» **Task goal**: Between the line containing "All structures and binding effects" and the line containing "What happens when" lies a run of lines; give that run again exactly, with both of those lines, and nothing else from the entries below.
** Listed records follows **
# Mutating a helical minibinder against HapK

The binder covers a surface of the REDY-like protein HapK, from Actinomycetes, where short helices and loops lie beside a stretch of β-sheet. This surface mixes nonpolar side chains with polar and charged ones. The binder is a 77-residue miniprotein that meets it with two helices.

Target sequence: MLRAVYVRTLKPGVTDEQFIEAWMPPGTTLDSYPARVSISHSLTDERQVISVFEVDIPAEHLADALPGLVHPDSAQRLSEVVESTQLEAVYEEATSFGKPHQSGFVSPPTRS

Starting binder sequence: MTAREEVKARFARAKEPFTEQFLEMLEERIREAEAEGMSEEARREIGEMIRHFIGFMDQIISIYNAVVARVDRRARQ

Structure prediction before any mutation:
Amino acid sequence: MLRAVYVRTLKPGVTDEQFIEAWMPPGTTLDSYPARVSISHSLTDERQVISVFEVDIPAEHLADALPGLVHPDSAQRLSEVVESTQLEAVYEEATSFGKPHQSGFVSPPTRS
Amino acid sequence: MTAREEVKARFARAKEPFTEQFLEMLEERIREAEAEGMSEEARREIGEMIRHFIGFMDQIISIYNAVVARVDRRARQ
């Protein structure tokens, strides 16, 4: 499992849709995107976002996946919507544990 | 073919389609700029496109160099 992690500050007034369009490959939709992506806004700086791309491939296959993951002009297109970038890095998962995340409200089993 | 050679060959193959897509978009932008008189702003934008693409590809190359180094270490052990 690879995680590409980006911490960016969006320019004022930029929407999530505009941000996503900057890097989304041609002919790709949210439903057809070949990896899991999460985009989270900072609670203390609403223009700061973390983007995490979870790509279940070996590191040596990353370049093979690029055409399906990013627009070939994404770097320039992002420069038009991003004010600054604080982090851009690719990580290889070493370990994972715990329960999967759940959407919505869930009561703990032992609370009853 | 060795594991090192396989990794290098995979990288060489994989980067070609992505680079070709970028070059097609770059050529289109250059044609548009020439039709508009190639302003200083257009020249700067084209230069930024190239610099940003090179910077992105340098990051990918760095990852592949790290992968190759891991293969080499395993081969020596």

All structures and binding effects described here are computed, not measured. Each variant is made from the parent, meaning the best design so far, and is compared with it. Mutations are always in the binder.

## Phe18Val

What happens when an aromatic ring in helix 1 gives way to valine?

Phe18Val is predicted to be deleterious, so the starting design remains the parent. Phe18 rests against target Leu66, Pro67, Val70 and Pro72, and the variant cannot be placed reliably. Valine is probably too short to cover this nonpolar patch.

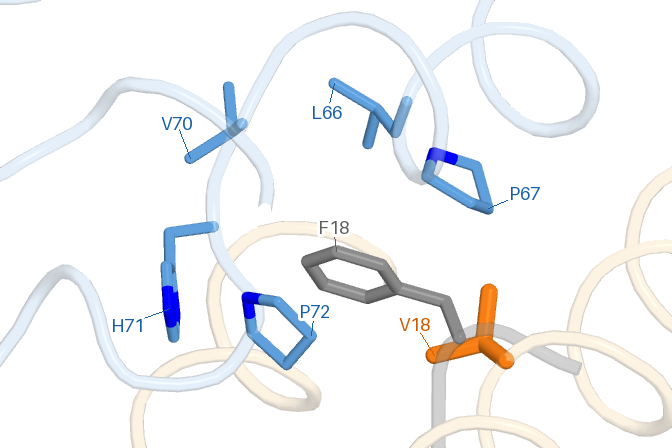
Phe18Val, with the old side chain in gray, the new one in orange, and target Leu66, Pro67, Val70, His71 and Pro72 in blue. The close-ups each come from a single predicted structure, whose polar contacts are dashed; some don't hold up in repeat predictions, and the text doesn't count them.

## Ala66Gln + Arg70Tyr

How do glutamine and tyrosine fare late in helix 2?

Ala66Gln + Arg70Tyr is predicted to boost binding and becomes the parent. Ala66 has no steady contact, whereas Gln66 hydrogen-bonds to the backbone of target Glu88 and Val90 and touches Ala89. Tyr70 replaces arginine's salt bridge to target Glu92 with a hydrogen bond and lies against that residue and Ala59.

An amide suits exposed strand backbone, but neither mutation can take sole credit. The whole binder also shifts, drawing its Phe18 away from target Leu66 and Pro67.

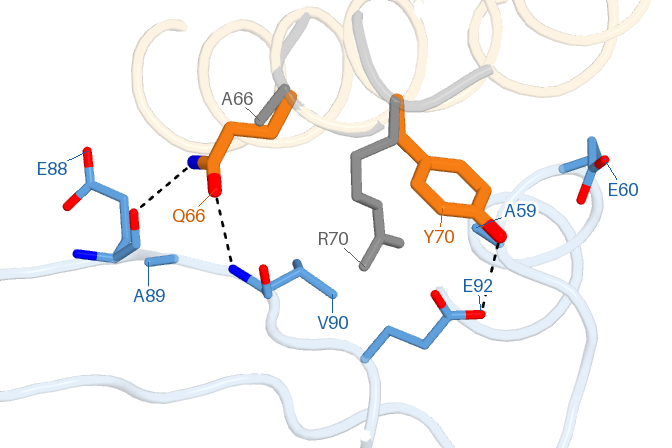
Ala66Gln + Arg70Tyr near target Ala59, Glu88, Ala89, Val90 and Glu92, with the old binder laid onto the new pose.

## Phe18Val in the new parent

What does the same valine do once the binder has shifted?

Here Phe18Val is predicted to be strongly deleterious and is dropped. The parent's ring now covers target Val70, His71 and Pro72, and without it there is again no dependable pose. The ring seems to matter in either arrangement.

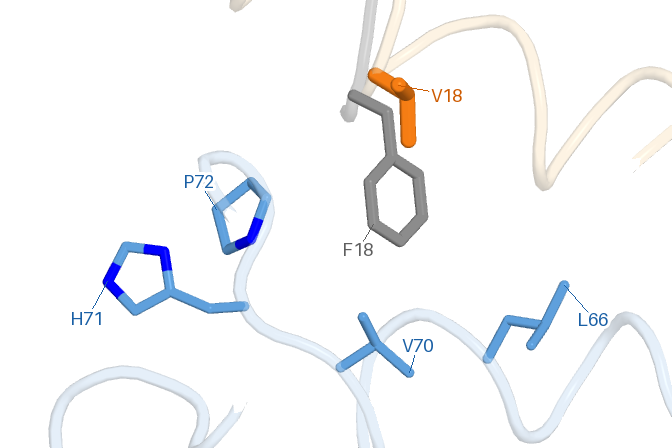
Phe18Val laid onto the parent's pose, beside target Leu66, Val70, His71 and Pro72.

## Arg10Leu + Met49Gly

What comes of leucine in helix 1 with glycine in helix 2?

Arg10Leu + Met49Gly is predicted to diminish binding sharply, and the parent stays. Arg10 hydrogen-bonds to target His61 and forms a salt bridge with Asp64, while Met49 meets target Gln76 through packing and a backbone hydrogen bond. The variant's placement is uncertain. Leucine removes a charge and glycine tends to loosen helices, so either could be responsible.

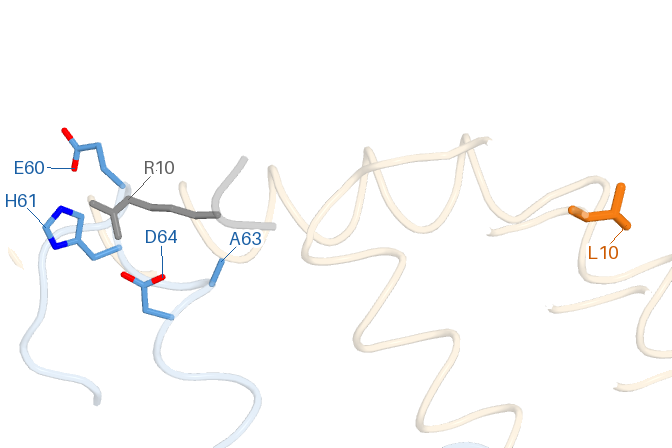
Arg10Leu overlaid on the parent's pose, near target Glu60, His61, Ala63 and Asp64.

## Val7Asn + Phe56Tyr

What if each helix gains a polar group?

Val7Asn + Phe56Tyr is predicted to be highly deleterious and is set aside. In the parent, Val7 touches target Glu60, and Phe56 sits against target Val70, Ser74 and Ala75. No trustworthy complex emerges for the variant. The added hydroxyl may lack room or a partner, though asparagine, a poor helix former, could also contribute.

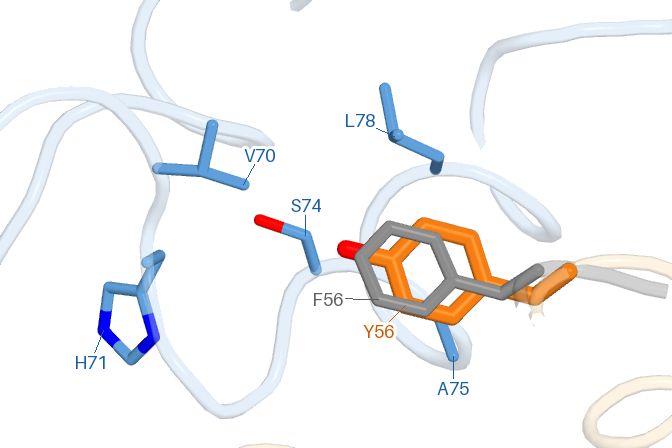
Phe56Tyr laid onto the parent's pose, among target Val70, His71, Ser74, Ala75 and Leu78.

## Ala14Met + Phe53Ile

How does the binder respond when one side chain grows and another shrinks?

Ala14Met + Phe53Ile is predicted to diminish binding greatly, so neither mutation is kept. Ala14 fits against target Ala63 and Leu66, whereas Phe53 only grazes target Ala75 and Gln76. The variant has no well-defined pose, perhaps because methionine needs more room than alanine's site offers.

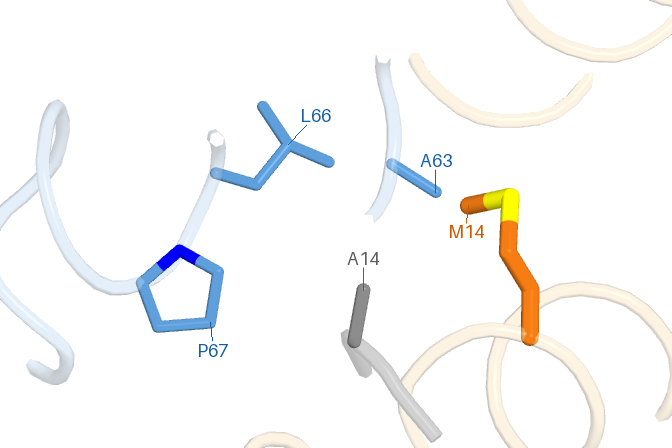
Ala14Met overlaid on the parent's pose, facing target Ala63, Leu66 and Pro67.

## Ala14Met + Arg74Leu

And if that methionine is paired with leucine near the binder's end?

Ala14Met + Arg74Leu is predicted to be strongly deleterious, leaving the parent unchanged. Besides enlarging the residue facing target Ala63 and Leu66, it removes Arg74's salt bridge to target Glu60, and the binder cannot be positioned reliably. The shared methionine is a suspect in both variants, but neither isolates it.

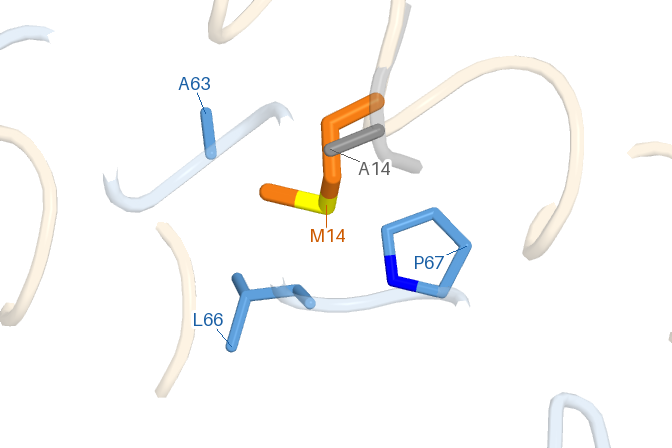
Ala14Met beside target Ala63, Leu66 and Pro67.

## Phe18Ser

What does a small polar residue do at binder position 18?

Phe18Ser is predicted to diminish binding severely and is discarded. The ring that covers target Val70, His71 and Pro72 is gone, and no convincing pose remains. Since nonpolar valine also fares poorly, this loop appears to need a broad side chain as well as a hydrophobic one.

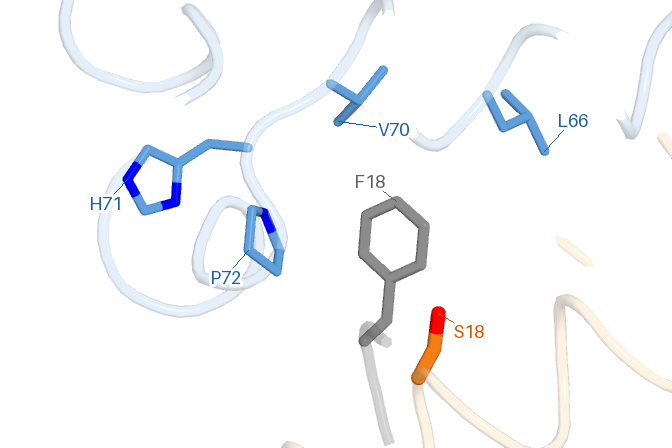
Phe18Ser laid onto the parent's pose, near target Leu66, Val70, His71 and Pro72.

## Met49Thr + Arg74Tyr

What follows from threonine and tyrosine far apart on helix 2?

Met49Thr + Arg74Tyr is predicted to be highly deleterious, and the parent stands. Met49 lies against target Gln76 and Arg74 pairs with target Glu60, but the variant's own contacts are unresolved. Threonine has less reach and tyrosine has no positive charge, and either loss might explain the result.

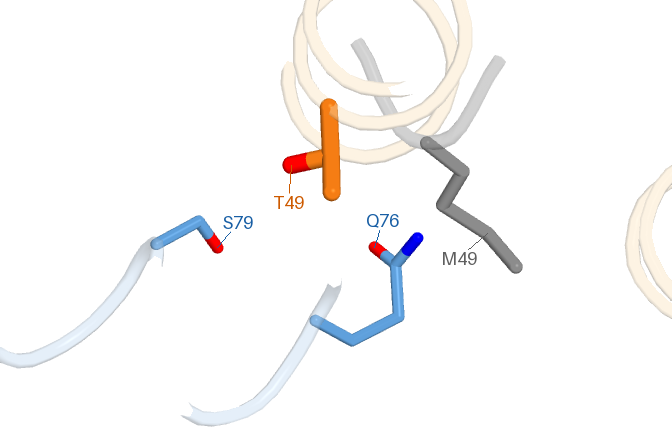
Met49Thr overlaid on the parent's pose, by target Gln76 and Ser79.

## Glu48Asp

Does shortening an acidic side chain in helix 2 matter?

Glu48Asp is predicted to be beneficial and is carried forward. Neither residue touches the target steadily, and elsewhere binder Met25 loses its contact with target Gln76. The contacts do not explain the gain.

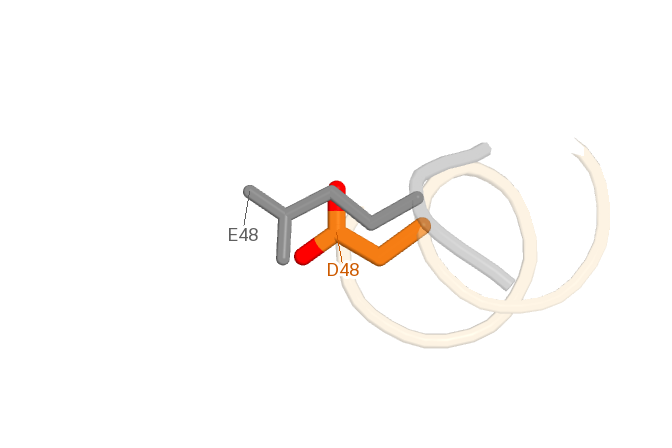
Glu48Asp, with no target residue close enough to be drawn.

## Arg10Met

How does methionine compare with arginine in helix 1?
** End of Listed records **
** Listed records follows **
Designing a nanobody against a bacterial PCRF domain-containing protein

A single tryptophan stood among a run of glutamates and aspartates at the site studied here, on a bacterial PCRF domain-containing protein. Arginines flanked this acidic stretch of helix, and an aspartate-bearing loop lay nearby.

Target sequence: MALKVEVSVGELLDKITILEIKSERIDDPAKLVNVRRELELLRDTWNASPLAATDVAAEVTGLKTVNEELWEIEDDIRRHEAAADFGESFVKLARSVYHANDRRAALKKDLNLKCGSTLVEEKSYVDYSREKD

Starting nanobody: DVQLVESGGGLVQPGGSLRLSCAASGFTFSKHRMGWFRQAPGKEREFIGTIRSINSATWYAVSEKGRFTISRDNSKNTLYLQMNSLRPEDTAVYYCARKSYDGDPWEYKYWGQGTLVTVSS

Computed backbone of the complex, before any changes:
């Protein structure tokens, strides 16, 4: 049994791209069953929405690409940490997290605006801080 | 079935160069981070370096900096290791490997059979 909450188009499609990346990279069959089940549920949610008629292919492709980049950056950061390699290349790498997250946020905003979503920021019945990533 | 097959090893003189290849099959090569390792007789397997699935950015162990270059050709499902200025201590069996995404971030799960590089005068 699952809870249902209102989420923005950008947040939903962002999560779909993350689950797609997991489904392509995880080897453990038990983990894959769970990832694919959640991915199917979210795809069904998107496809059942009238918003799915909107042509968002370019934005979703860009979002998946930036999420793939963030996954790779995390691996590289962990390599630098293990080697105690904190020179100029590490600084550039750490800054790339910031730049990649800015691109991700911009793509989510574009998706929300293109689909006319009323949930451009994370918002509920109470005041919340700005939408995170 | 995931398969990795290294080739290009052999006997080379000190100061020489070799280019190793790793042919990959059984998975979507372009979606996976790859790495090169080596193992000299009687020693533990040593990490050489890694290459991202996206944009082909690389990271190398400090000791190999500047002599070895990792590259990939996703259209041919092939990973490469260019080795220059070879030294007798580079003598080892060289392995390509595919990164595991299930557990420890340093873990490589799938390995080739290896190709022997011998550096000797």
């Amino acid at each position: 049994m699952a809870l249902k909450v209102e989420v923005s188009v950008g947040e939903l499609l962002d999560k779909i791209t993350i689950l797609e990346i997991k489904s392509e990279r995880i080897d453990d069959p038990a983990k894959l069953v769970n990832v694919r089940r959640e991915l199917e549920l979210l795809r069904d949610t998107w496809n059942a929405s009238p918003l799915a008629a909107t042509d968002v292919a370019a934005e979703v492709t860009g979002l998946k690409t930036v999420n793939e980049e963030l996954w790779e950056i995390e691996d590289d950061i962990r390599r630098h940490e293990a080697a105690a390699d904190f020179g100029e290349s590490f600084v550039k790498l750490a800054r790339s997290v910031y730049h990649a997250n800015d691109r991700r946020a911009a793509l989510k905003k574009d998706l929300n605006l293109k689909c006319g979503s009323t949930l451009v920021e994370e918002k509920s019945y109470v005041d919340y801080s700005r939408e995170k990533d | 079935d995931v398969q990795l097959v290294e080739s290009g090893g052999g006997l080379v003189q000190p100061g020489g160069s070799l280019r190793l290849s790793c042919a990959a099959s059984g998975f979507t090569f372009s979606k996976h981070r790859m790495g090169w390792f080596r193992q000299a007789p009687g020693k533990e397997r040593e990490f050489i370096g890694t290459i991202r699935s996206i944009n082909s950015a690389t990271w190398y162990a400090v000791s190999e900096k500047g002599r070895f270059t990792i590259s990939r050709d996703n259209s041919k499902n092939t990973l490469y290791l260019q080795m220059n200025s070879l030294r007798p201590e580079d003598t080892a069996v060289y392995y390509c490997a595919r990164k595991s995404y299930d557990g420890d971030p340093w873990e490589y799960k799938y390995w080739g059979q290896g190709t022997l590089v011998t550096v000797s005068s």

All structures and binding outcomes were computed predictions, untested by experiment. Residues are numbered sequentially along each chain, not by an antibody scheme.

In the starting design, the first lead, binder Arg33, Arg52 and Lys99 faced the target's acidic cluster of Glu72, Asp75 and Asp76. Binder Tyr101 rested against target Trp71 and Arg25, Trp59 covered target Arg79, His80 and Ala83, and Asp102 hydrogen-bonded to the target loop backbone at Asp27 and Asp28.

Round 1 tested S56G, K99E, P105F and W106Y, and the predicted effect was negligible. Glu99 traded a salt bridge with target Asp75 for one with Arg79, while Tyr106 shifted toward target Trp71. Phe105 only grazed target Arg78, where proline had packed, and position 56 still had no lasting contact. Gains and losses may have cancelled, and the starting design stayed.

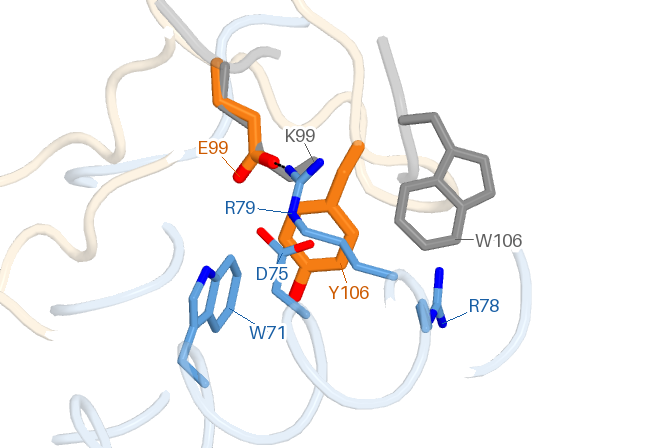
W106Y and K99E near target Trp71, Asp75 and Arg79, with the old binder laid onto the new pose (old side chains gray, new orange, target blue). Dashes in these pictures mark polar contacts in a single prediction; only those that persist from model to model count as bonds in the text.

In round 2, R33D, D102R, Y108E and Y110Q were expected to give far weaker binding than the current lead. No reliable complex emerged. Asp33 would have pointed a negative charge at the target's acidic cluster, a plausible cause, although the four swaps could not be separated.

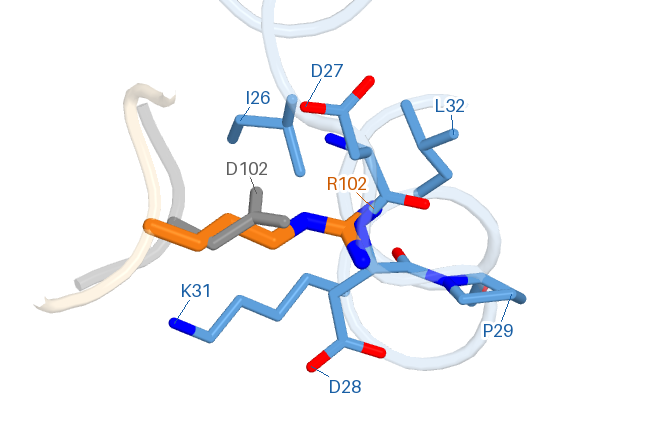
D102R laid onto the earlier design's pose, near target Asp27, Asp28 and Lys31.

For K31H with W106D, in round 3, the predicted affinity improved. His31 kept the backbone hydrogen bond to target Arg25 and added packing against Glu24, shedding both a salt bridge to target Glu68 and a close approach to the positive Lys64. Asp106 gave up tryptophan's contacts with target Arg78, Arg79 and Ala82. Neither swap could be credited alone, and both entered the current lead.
** End of Listed records **
» **Result of this task**:
All structures and binding effects described here are computed, not measured. Each variant is made from the parent, meaning the best design so far, and is compared with it. Mutations are always in the binder.

## Phe18Val

What happens when an aromatic ring in helix 1 gives way to valine?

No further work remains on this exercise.